Regulars of this blog should know that we love our curry. Mostly Indian, but occasionally Thai. We like eating curry out and we like making it at home. Byron came up with this idea of making a selection of curries and accompaniments and creating a sort of Nasi Lamek experience, but with Indian food.


We decided to live the curry dream last weekend. He and I were in charge of making a curry each. His Sri Lanken housemate helped us with the dhal and our mate Indy took care of rice and made this mad yogurt garnish (made with something green that came out of a bottle labeled 'yogurt garnish').


Byron cooked up a beef and potato curry. My pick was butter chicken. I wanted to use the recipe Jimmy from Masterchef did but we couldn't find my Masterchef magazine (not that we really looked) so I Googled it and found this. I suggest using that link if you want an accurate recipe. What I did was take those ingredients as 'inspiration' and just mucked around a bit adding this and that until the flavors seemed OK.

As a general cue, you do this:

  1. Marinade chicken pieces (I used thigh fillets) in a mixture of Greek yogurt, garam masala and salt. I think they used lemon too but I didn't bother.
  2. Seal the chicken pieces on high in a frying pan and set aside.
  3. In the same frying pan, heat up 2 tablespoons of butter (you're supposed to use ghee but hey, it's butter chicken, not ghee chicken, so I can't be too much in the wrong). Add a tablespoon each of garam masala and tumeric.
  4. Cook some diced onion until translucent and then add about 2 tablespoons of tomato paste and 1/2 can of chopped tomato.
  5. Start balancing the flavors by adding more of the garam masala, tomato paste, salt and/or sugar as required.
  6. Stir in around 1/4-1/3 cup of cream and recheck the flavors. When it's all good, return the chicken to the pan and simmer on medium heat for around 15min or until cooked.

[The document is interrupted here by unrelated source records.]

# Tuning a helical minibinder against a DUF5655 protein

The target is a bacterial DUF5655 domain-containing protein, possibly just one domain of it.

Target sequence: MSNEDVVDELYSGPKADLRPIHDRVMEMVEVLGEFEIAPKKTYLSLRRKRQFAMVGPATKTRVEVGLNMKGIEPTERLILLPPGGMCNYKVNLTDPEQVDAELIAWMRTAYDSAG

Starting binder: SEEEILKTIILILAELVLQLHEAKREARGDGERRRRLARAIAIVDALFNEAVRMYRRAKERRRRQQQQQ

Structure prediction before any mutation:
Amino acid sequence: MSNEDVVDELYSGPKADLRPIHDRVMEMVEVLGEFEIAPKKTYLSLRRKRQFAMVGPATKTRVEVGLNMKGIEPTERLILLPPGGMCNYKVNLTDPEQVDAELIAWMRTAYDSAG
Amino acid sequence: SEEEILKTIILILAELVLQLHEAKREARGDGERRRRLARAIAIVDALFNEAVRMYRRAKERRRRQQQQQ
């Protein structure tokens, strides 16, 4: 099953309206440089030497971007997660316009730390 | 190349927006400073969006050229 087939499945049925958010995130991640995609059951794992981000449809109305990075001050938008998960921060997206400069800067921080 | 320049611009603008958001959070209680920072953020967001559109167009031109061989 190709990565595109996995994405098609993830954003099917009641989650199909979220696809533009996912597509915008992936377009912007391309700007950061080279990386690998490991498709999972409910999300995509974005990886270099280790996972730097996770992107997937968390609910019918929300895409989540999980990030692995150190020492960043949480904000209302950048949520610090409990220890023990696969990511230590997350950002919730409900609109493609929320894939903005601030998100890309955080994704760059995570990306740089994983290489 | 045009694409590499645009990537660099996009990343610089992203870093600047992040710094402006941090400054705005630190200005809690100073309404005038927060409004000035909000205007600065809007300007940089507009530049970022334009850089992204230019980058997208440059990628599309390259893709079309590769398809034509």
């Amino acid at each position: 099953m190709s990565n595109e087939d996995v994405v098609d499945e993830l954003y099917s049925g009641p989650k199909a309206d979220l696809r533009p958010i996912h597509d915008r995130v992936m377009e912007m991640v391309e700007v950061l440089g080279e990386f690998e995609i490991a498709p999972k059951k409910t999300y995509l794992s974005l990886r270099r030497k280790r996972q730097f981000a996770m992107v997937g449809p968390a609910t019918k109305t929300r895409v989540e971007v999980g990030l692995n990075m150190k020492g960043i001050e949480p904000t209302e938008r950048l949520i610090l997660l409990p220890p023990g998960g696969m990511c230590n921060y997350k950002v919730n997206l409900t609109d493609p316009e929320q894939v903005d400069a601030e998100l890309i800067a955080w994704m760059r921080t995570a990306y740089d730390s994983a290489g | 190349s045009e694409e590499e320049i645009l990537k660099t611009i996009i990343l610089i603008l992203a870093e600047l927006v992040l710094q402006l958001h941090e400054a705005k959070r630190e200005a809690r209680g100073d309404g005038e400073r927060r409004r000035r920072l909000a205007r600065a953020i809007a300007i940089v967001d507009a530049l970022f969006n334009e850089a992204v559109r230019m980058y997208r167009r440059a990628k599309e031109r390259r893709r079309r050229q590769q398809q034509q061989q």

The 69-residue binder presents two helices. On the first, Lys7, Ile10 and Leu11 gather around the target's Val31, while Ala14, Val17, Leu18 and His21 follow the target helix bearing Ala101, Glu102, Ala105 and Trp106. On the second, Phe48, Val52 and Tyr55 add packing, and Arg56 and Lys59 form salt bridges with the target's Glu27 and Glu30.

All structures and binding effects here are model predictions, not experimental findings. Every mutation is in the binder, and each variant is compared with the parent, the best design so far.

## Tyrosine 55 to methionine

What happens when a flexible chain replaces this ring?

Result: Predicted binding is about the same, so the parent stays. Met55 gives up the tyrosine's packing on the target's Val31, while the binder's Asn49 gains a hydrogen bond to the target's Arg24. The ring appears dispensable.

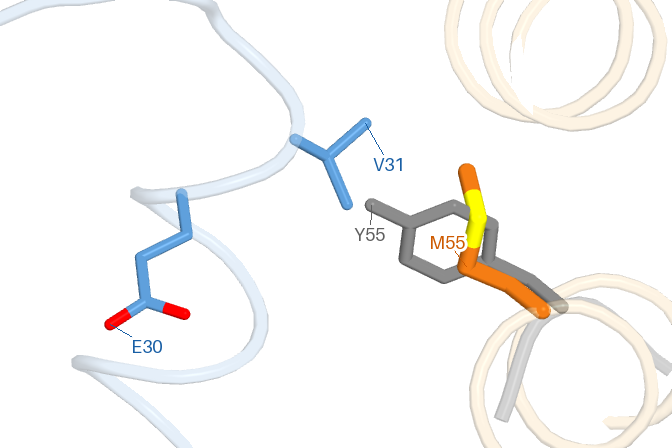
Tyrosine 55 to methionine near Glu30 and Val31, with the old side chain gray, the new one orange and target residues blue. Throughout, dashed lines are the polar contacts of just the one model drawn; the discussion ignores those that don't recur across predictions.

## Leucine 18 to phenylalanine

I liked that recipe because it's really easy. The original was already straightforward and I made it even easier by cutting out some steps/ingredients. I panicked part way through because I thought my taste buds weren't working (it just tasted bland, no matter what I did) but then I made 2 changes: added more salt and tasted with a teaspoon, rather than scraping a few molecules off the wooden spoon each time. That really helped.


Aside from the curry and dahl, Byron also fried up some roti. I've had roti before but it was nothing like this. Perhaps there's a huge variety of pan-fried bread products that fall under the umbrella term 'roti'? Whatever the case may be, these roti were awesome. Really puffy and layered; soft and crunchy at the same time.

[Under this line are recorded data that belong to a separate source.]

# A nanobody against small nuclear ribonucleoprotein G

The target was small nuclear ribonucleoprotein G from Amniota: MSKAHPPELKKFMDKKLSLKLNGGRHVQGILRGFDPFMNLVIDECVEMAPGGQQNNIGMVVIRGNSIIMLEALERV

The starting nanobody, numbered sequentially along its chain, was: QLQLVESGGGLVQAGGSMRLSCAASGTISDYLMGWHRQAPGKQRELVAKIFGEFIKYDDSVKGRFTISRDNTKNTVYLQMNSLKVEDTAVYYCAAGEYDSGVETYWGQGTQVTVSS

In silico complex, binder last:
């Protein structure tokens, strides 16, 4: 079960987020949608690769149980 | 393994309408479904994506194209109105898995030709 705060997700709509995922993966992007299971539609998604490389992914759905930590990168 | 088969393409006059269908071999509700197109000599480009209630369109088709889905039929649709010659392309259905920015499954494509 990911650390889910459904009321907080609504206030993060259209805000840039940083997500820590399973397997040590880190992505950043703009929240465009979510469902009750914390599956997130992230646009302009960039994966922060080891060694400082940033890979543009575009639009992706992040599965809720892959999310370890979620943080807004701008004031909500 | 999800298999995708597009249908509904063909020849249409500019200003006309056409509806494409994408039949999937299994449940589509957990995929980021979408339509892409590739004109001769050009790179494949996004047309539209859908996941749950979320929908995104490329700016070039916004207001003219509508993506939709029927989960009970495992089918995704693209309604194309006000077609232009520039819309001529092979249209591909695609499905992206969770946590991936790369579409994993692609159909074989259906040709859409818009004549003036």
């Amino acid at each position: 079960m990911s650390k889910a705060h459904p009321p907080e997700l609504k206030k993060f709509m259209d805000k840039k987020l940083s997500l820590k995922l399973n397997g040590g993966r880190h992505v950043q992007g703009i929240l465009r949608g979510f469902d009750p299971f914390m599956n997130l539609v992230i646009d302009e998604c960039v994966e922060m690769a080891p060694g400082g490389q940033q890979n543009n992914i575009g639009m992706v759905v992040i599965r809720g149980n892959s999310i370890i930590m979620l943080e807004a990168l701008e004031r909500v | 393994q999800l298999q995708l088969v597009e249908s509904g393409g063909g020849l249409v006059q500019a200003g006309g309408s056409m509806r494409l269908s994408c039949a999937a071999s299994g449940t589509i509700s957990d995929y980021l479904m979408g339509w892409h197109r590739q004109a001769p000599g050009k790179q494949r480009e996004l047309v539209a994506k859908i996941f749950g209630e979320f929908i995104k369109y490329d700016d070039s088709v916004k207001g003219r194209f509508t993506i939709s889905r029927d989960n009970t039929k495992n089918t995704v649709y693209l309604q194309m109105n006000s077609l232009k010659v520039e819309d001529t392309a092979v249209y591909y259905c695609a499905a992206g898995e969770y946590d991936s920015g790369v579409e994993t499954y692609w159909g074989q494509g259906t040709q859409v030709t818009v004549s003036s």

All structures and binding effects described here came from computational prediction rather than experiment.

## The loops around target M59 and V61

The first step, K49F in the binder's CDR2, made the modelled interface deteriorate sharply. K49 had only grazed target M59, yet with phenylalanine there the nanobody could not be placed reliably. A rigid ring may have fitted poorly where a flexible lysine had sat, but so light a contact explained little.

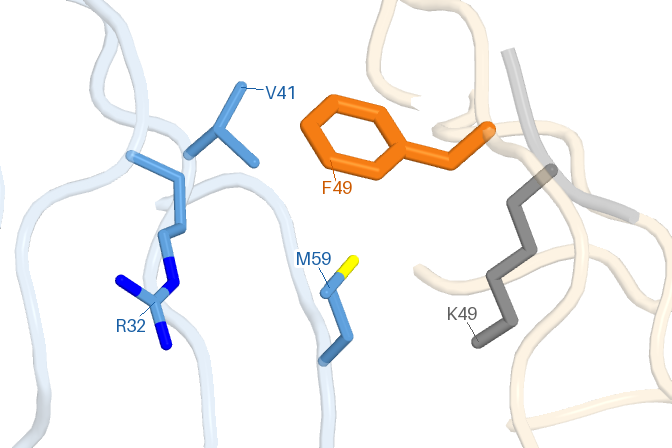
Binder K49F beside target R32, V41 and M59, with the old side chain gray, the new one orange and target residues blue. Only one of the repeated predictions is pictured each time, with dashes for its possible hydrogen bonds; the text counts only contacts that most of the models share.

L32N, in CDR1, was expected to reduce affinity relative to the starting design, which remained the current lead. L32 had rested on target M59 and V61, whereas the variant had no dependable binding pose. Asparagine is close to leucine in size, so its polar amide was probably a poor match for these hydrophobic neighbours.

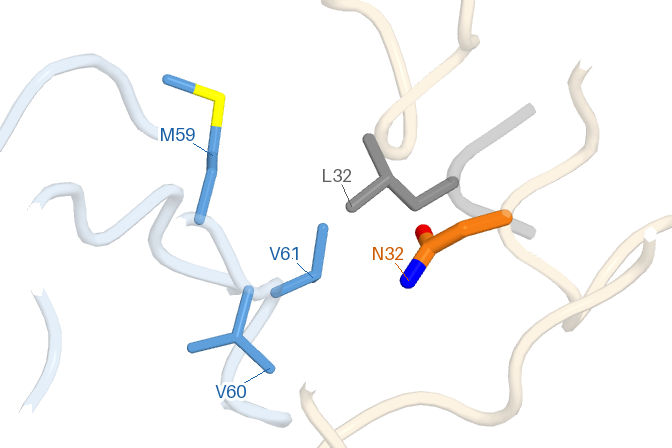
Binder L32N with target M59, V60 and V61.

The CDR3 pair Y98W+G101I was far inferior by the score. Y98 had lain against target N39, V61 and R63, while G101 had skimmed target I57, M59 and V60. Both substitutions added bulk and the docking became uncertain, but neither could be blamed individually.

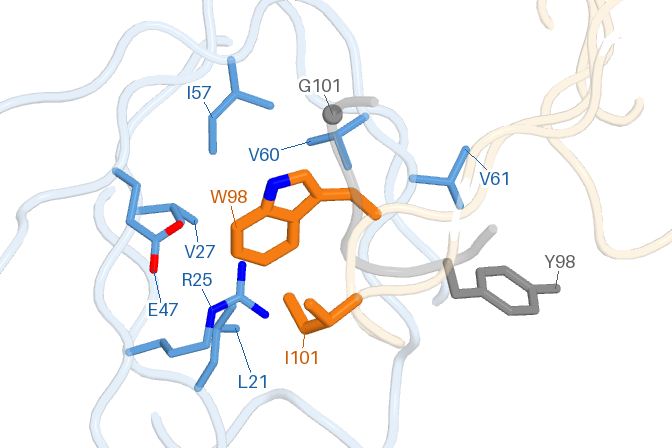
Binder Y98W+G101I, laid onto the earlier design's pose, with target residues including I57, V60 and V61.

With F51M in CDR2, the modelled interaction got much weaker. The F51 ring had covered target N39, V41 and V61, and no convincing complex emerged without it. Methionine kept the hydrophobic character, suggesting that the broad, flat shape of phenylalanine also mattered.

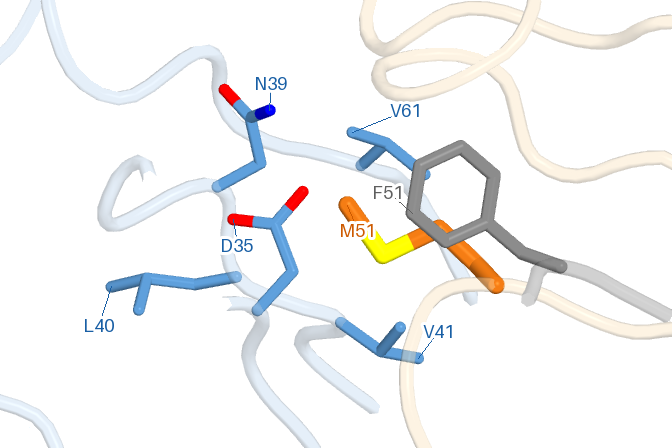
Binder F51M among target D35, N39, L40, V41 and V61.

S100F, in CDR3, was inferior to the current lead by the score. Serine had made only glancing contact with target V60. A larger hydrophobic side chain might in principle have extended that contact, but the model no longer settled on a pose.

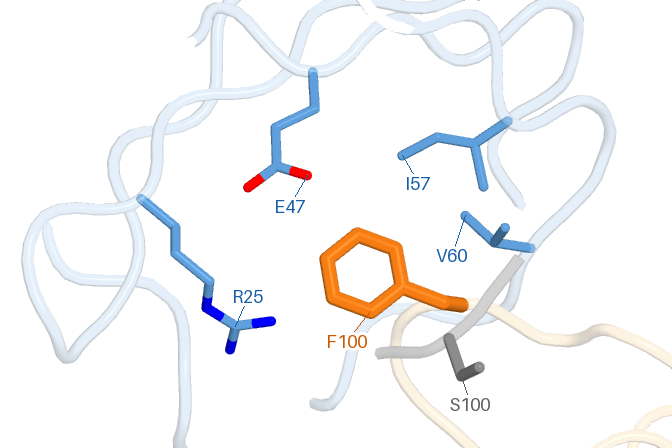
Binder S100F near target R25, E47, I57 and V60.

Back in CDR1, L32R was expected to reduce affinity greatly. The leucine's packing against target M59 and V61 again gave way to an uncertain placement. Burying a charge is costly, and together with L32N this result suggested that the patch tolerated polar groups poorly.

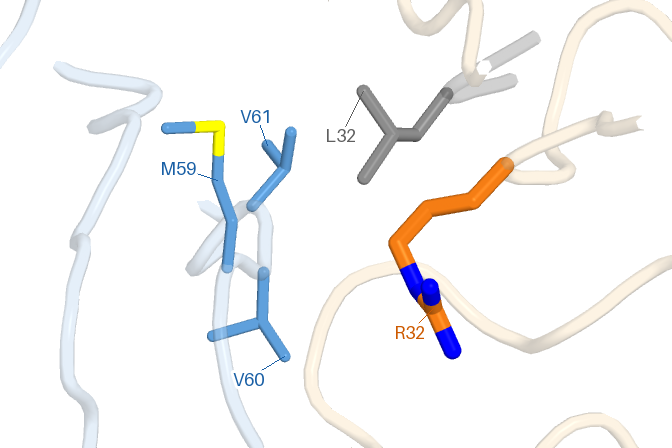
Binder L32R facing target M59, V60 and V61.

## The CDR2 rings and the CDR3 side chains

Roti curry taco creation on the grass

The curry feast was quite spectacular and also very filling. As is usual when you OD on curry, I have vowed 'never to eat curry for the rest of my life' (usually lasts a week).

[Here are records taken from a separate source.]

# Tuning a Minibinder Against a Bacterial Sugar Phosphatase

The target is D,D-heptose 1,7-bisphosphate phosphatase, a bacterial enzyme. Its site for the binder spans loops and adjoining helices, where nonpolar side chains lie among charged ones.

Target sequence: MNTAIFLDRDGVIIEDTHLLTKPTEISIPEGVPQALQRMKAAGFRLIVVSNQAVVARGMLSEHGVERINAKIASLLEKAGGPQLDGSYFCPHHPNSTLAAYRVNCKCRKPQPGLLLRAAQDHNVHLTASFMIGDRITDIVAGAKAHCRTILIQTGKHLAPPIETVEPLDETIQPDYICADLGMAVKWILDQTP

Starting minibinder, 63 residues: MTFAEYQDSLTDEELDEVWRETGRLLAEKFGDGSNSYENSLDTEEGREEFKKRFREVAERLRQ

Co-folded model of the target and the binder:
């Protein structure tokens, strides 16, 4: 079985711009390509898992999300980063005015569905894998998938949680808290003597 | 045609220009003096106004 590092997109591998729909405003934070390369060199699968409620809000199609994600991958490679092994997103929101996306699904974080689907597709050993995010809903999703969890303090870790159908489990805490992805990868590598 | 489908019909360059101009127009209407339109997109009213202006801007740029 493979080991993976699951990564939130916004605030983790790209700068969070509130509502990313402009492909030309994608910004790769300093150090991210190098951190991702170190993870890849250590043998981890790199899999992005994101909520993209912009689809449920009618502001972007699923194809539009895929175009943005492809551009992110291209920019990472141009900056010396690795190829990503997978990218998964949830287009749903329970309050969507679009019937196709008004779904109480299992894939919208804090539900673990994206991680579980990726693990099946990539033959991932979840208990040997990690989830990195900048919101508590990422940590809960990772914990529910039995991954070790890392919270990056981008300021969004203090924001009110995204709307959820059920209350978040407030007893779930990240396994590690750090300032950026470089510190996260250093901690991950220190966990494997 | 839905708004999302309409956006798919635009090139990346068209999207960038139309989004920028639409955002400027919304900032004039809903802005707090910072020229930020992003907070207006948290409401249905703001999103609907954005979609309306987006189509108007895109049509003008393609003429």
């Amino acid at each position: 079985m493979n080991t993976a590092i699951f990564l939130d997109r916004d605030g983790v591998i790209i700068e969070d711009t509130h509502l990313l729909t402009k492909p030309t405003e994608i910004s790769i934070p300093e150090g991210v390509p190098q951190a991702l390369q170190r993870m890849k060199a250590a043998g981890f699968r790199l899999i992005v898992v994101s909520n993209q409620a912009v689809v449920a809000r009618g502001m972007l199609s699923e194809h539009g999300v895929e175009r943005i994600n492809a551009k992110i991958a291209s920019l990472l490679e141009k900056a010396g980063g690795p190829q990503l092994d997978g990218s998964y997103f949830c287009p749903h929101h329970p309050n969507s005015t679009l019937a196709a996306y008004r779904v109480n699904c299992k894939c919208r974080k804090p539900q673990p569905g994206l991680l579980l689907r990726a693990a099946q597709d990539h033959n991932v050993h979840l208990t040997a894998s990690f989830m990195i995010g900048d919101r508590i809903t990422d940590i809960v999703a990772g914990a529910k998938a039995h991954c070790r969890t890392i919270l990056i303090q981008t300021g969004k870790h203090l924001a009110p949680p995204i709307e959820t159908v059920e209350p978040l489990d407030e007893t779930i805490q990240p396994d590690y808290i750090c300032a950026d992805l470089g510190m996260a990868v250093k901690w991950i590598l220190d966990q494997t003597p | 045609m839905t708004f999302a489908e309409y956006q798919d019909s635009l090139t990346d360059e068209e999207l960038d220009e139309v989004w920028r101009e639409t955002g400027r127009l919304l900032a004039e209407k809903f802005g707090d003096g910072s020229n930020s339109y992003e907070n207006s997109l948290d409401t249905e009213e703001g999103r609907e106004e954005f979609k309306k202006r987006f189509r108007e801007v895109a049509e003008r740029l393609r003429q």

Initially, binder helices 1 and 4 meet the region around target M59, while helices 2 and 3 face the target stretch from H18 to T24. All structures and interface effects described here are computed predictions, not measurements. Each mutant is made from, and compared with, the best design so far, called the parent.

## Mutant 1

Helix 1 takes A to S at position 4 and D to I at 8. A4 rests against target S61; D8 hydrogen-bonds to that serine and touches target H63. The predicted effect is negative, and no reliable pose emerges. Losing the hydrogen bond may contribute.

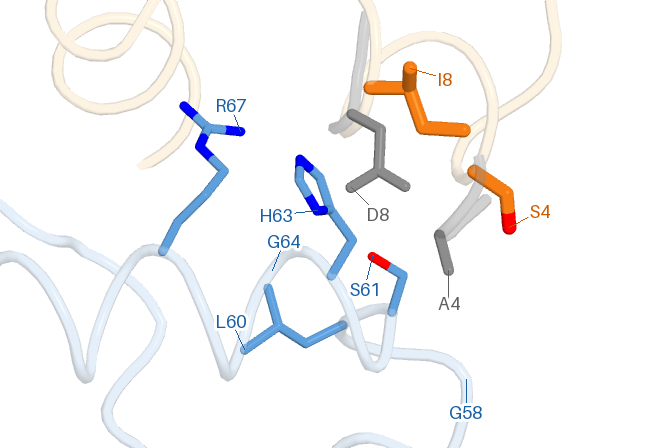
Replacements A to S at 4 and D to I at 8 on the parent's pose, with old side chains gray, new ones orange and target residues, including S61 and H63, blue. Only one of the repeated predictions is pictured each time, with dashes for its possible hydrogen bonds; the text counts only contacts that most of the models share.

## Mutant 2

Iced tea mixed (by hand) in a blender

After we had our fill, we needed something refreshing so Byron came up with the idea of iced peach tea. We used up nearly a 1kg (maybe an exaggeration) of ice-cubes trying to cool down the hot tea. There's probably a smarter way to do that but hey. I also broke a teabag into the mix and Byron topped the lot with that yogurt garnish. Yup.

And there ends our Indian adventures.